Read on to see 5 tips for using your CRM to make compliance easy.
The compliance challenge #
Although there are many aspects to compliance, and they vary from region to region and across different segments of the financial services industry, there are some broad commonalities among compliance requirements, including:
- Demonstrate a needs-based approach to selling
- Record retention
- Advisor disclosure
- Client Privacy
Managing your activities and documentation to remain in compliance in these areas, while finding ways to spend the bulk of your time in front of clients, can present a challenge for many in the business. But top advisors have learned to lean heavily on their advisor-specific CRMs to take much of the effort out of maintaining compliance.
Tip #1: Demonstrate record retention by archiving all client documents #
A good, advisor-specific allows advisors to file all the documents they send and receive from their clients. In each case the documents can be attached to the relevant client record, making them easily accessible if needed for compliance purposes. This digital archiving means advisors never have to worry about whether they filed their paperwork and where to find it.
As well, good CRMs include many insurance and investment-specific templates that can be used to create commonly used compliance related documents—such as replacement insurance notifications or advisor disclosures.
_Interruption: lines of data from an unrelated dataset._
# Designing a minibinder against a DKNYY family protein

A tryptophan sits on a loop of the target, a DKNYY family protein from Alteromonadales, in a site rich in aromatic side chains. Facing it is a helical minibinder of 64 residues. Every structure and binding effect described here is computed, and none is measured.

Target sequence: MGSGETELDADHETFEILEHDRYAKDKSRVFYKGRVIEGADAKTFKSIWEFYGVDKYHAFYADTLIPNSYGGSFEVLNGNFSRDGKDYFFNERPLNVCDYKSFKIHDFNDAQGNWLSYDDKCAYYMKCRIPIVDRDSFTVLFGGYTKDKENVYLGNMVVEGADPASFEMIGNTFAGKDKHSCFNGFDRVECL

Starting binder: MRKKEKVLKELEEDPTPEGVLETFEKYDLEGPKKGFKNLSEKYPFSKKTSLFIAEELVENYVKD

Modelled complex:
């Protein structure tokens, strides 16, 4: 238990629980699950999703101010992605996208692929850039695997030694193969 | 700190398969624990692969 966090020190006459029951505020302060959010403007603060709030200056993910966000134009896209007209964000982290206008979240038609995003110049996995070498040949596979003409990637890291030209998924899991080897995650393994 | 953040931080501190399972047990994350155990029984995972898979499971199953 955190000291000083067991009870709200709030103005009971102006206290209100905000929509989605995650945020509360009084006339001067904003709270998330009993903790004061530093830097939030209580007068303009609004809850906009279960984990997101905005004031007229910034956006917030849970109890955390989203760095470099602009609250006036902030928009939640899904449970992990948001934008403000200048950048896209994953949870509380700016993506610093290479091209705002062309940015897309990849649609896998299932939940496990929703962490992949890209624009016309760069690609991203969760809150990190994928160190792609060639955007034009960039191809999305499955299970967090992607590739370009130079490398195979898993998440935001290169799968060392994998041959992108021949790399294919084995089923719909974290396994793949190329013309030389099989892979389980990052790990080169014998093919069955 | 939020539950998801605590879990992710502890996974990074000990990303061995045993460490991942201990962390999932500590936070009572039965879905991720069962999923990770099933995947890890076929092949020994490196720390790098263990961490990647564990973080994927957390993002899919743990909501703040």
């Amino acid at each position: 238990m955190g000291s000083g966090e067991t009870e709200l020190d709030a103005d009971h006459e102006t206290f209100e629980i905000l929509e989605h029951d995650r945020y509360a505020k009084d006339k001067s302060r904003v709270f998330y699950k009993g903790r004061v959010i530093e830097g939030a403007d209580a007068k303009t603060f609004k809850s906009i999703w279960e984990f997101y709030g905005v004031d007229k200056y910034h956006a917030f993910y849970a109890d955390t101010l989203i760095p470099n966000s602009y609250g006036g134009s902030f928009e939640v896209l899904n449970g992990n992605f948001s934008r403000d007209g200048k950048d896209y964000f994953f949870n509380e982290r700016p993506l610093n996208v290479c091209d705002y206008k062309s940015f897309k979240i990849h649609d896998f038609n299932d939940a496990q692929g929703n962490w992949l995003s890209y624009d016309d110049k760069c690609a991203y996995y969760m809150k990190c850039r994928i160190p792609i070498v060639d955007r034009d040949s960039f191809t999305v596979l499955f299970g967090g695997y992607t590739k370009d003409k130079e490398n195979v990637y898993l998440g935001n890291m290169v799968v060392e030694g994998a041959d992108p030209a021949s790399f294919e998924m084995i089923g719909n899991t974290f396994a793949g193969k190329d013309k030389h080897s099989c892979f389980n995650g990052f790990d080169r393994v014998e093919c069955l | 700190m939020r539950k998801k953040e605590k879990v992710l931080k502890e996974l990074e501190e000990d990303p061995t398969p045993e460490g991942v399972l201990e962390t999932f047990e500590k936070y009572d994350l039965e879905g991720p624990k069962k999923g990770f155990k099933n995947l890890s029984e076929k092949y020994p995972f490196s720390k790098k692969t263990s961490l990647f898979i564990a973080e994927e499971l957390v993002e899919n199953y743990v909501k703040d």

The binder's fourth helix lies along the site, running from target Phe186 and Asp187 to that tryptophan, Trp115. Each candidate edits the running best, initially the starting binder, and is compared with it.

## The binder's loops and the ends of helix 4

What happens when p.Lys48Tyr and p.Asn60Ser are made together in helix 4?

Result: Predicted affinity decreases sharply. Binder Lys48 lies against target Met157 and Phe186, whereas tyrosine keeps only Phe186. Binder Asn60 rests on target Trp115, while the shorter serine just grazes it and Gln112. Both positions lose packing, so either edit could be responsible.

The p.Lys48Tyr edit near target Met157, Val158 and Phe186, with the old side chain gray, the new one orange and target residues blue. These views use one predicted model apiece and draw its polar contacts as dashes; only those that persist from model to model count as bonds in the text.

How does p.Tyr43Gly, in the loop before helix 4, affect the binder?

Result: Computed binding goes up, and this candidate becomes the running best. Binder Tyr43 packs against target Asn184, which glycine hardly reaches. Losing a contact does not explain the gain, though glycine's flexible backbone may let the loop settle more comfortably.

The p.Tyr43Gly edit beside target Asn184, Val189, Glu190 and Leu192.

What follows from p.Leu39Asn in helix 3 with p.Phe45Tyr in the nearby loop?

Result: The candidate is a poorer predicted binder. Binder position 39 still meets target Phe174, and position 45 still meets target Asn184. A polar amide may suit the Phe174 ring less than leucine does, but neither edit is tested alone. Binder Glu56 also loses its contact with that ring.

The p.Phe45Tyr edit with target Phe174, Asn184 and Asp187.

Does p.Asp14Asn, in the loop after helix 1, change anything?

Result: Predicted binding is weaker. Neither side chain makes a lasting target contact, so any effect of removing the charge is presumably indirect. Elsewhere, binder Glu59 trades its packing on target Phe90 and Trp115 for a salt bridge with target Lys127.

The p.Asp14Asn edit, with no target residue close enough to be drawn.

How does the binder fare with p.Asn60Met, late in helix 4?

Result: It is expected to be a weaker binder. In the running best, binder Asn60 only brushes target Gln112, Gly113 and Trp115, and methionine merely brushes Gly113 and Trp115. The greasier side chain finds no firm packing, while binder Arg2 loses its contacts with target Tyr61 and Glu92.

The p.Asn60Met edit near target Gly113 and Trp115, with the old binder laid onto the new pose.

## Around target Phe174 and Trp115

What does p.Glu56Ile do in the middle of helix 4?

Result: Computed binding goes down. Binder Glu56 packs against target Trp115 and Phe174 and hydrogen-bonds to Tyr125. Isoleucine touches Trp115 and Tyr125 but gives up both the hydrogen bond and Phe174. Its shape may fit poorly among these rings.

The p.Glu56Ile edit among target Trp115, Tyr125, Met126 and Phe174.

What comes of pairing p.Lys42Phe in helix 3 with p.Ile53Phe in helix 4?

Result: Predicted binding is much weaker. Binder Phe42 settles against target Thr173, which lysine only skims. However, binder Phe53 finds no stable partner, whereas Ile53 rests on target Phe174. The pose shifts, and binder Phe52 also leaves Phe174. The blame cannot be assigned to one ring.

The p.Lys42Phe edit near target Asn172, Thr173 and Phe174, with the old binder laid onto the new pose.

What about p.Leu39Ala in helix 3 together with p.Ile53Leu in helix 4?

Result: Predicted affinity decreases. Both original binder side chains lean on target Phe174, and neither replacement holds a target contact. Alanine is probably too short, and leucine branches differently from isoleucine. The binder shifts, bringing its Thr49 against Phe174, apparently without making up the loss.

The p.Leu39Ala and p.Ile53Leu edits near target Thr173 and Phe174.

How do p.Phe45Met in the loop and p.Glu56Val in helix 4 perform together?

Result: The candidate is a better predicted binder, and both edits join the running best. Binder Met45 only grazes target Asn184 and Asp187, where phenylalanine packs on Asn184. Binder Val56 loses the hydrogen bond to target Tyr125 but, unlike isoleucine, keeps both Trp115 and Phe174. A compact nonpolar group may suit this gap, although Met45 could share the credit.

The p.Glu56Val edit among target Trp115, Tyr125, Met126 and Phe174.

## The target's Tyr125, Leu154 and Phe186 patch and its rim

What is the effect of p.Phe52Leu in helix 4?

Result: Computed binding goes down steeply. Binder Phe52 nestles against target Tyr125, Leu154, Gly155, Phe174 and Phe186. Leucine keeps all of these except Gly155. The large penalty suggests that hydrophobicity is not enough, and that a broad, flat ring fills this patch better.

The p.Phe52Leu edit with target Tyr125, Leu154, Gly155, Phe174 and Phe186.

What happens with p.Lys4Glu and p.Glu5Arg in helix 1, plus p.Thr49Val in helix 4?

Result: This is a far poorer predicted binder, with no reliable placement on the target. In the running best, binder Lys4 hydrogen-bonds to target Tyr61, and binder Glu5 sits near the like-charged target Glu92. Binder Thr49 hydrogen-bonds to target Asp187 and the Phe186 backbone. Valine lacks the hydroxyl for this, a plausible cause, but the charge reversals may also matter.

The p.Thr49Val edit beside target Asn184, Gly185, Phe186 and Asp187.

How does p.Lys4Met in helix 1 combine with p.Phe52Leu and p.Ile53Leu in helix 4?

These documents can also be attached to the relevant client record to demonstrate the advisor is compliant with record retention policies.
Tip #2: Automatically create an activity audit trail #
Not only does a strong activity management feature simplify advisor’s lives by keeping track of the tasks that need to be performed and notifying the advisor at the appropriate time, it is also essential to proving compliance.
In a good advisor-specific CRM, after 30 days, all completed activities will be frozen. The completed activity record cannot be changed by the advisor, and this creates an audit trail that can be used for compliance purposes to demonstrate how an advisor interacted with a client. Since this procedure happens automatically, the advisor need not worry about low-value compliance tasks, like filing.
Tip #3: CRM features protect client privacy #
Advisors are increasingly tasked with ensuring the security of their clients’ most important resource—their Personally Identifiable Information (PII) and their financial data. And, using CRM features to become compliant when it comes to client privacy is an essential aspect of building client trust and confidence. A good CRM has a secure email function that enables advisors to address privacy concerns by communicating with clients using bank-level encryption to send emails that never passes through the internet.
Tip #4: Voice Memo #
One way advisors demonstrate their needs-based approach to selling is by preserving records of their conversations with their clients. These audio files eliminate any possible confusion over what was discussed with the client and what was promised by the advisor.
A good CRM has a call recording feature that allows advisors to record all client calls and attach those recordings to the relevant client record. Not only does it give the advisor a history of what was said, but it preserves a record of what needs to be done as part of the follow-up process.
Tip #5: Use an FNA that integrates with the CRM to demonstrate a needs-based approach #
A digital Financial Needs Analysis (FNA) solution that integrates with an advisor’s CRM enables them to easily complete the discovery stage of the FNA process, but also preserve that data. The FNA can be updated from the CRM’s existing client data, reducing low-value data entry tasks—but it can also be attached to the client record in the CRM, creating a demonstrable record of the advisor’s needs-based approach to the sales process. Completing and archiving a robust digital FNA every time an advisor conducts a client review shows that they have explored all client needs and proposed appropriate solutions.
Wrap up #
Advisor-specific CRMs are not just great tools for managing all of an advisor’s client relationships. They do more than just automate workflows, save time and effort by reducing low-value work, and track and manage sales opportunities. Great CRMs can also remove a lot of the anxiety advisors feel about demonstrating a needs-based approach to selling, making disclosures, protecting client privacy and retaining all the necessary records. Features like activity locking, secure email, call-recording and document management can turn time spent worrying over compliance into hours freed up to create more great client experiences.